[RECORDS PROVIDED — start]

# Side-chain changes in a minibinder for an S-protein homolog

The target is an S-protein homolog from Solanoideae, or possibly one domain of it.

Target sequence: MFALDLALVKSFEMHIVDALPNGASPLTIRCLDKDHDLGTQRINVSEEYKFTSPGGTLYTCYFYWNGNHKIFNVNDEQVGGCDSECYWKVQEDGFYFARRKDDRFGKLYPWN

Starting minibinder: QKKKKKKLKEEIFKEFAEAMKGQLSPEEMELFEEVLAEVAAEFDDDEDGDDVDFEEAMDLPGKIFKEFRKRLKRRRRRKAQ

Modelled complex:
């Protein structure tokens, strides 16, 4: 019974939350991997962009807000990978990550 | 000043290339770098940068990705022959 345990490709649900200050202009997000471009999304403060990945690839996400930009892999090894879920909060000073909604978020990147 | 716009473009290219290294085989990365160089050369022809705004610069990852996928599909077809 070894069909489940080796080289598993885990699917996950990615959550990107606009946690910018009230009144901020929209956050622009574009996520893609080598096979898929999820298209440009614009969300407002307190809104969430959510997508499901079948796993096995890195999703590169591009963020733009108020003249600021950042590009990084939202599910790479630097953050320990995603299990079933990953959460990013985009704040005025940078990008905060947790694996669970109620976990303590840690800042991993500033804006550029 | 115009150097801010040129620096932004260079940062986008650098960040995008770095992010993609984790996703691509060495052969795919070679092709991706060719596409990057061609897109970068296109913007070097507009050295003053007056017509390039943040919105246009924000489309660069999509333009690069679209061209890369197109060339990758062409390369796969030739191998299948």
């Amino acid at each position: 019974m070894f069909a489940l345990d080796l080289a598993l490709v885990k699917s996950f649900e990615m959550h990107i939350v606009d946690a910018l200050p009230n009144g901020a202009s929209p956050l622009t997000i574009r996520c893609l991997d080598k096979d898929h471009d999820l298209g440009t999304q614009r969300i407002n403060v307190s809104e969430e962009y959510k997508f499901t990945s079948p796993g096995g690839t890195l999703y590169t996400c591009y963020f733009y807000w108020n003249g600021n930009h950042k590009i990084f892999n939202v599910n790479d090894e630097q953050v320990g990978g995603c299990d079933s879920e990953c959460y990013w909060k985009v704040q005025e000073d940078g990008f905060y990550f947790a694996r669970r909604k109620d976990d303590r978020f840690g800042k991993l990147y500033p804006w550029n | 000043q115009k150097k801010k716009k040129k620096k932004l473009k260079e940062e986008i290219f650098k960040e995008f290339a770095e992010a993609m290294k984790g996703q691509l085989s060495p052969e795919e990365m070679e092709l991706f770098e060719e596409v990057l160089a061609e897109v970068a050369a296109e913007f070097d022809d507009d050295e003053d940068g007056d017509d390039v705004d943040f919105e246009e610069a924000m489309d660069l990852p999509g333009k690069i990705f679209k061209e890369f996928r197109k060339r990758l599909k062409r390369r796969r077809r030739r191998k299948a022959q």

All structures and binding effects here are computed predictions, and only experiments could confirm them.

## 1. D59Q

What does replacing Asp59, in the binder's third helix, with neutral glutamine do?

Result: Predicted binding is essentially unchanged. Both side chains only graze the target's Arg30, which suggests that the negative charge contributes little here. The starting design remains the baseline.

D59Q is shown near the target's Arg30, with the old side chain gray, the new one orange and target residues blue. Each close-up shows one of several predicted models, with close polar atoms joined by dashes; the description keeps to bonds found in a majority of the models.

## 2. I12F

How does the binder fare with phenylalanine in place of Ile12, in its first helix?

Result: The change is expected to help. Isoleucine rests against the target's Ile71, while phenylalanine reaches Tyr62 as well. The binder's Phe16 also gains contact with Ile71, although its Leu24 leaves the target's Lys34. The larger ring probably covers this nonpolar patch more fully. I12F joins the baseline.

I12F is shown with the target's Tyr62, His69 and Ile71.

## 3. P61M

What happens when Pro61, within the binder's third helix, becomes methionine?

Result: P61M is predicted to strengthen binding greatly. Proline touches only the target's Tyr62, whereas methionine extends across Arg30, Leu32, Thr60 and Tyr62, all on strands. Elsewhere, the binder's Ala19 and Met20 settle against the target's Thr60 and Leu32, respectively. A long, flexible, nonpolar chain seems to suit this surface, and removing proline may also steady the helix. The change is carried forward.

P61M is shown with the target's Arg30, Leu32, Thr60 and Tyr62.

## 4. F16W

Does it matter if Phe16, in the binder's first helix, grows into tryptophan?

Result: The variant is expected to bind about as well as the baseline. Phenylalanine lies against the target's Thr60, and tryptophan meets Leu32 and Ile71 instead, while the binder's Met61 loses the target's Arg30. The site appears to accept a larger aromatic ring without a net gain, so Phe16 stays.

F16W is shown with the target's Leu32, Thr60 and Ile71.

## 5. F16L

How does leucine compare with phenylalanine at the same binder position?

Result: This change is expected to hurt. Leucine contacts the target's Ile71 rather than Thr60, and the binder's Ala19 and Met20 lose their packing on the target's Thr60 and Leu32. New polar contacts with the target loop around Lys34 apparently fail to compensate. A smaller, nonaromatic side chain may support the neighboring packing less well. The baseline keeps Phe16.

[RECORDS PROVIDED — finish]

■ **WHAT YOU ARE ASKED TO DO**
Count the lines in the records above that contain the word "shown", and report only that number.

■ **RESULT OF THIS TASK**
4